La noche cae sobre el campo del El Cantizal, iluminado ya por los enormes focos de las esquinas, y en el césped el entrenamiento de los niños ha sido sustituido por el de los equipos sénior. Sergio no puede evitar mirarlos con nostalgia. «En cuanto me vi el brazo colgando supe que ya no iba a jugar más al fútbol americano. Pero en ese momento te da igual. Tu única idea es poder tener un brazo lo más funcional posible. Me jode más ahora. Te da rabia ver a tus amigos cercanos y no poder estar ahí con ellos. Pero luego lo pienso y digo: 'Bueno, tengo brazo. Podría no tenerlo».
Ese pensar en positivo trata de aplicarlo ahora a todas las facetas de su nueva vida, que apenas acaba de iniciar a sus 32 años: «Pese a lo ocurrido, pienso en la suerte que he tenido de que mi tío sea traumatólogo, que el padre de uno de mis mejores amigos sea uno de los neurólogos de referencia en España y que uno de mis grandes amigos sea fisio y haya podido ayudarme en todos y cada uno de los días de rehabilitación. Otros no tienen esa suerte, Y pienso en la familia que tengo.
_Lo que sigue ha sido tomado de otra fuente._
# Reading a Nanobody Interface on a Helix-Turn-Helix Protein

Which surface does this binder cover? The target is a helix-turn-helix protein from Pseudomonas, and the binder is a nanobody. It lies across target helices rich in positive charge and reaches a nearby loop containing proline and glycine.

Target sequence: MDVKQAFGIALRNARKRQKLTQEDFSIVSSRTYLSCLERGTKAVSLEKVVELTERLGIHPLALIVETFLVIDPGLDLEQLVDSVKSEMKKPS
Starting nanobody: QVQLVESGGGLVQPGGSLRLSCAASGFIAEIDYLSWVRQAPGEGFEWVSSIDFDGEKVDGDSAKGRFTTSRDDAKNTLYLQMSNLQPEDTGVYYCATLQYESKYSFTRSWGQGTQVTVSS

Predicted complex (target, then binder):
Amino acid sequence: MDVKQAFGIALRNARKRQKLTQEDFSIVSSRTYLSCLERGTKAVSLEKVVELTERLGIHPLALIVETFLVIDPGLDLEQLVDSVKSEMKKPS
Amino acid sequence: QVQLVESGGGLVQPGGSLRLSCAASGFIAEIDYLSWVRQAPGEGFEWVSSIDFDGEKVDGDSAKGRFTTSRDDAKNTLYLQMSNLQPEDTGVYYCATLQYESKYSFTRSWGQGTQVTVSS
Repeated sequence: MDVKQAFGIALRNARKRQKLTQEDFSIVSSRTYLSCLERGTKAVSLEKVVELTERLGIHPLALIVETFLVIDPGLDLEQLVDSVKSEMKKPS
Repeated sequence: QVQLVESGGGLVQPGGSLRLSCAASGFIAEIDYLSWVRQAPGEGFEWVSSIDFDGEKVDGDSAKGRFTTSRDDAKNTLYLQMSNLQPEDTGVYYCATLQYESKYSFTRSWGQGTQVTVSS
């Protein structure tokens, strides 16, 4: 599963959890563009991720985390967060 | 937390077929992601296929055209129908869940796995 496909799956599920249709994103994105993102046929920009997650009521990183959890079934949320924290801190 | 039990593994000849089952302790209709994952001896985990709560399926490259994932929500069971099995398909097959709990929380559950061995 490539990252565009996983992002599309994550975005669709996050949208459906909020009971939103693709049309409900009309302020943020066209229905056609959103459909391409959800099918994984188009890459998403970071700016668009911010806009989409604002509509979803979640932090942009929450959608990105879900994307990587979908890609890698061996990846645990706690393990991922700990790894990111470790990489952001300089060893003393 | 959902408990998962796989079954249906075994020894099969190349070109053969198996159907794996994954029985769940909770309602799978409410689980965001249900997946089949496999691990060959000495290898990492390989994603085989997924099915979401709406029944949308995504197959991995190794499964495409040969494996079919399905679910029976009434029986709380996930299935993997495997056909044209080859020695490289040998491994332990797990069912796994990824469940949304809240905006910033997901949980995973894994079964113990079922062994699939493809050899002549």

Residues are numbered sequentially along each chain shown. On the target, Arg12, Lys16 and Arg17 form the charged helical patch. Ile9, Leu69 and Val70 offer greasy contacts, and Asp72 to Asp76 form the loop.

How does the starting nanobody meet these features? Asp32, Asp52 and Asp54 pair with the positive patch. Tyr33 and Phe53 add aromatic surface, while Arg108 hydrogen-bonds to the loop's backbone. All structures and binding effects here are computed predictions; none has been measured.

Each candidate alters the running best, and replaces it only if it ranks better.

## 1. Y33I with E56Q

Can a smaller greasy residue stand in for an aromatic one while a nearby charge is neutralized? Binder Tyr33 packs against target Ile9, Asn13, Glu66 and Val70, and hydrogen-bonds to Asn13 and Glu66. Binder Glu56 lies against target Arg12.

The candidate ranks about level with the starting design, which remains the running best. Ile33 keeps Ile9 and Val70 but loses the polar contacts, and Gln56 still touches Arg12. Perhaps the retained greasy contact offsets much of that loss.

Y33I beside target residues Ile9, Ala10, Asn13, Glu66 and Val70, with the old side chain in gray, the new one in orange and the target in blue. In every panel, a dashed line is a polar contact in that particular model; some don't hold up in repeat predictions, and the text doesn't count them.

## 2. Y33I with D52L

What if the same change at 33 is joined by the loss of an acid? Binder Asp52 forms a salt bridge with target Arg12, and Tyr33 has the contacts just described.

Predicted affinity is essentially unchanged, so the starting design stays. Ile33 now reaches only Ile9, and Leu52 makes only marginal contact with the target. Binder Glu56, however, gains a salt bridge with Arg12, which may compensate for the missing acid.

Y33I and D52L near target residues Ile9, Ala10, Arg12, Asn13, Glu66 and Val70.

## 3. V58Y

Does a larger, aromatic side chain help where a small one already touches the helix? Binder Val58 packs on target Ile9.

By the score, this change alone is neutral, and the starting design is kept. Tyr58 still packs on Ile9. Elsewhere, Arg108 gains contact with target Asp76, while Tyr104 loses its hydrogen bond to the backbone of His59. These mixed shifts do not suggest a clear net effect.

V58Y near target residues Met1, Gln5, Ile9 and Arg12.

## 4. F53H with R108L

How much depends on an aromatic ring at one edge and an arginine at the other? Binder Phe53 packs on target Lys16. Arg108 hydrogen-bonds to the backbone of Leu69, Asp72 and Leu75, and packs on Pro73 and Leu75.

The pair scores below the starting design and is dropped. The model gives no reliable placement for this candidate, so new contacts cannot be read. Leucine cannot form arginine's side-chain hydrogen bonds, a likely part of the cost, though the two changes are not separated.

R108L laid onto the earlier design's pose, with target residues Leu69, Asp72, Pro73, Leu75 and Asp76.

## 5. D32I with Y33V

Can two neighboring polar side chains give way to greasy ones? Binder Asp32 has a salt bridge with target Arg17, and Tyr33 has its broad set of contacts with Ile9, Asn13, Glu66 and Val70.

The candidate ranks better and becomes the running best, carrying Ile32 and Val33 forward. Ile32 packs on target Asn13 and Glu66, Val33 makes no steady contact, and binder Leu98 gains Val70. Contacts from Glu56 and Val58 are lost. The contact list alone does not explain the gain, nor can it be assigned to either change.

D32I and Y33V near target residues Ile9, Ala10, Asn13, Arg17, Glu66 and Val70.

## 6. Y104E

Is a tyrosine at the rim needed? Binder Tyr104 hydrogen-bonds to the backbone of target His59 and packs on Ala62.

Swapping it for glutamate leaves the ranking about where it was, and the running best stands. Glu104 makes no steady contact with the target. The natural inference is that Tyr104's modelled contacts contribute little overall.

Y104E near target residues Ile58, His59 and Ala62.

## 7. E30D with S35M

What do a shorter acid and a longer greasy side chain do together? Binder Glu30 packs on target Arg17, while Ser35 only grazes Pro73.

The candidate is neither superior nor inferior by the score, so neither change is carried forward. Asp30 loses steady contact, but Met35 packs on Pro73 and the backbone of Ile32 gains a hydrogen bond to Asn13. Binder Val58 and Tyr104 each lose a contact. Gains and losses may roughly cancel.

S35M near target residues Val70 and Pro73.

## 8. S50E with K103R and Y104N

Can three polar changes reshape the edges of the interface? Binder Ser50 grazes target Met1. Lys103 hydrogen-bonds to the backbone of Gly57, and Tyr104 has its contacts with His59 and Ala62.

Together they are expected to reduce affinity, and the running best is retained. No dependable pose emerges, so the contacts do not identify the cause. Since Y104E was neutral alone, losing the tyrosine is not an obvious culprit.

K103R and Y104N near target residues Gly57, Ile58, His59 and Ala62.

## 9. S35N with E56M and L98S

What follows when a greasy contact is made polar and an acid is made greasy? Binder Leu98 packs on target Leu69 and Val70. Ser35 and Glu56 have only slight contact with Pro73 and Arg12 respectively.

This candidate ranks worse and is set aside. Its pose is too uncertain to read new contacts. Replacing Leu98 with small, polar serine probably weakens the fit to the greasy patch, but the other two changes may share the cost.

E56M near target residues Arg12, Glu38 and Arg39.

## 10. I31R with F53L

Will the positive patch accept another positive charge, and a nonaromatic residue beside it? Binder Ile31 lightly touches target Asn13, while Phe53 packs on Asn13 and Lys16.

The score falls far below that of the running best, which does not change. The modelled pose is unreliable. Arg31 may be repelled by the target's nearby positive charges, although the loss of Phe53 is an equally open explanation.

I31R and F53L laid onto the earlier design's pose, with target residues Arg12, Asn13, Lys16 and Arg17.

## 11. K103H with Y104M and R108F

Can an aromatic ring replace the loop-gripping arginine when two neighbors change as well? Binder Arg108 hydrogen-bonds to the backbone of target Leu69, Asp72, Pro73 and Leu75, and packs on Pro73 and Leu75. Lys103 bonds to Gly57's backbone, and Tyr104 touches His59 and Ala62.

Agradezco todo lo que han hecho por mí».
También ha cambiado su escala de prioridades, y en su cabeza no hay espacio para el rencor: «Ahora valoro hasta la obsesión cada minuto que tengo. Doy gracias porque, aunque ya no pueda jugar al pádel y al baloncesto, sí puedo echar algún partido de fútbol, aunque acabe con el brazo hecho trizas. Y valoro hasta ese dolor, porque sentir dolor en el brazo significa que lo puedo mover».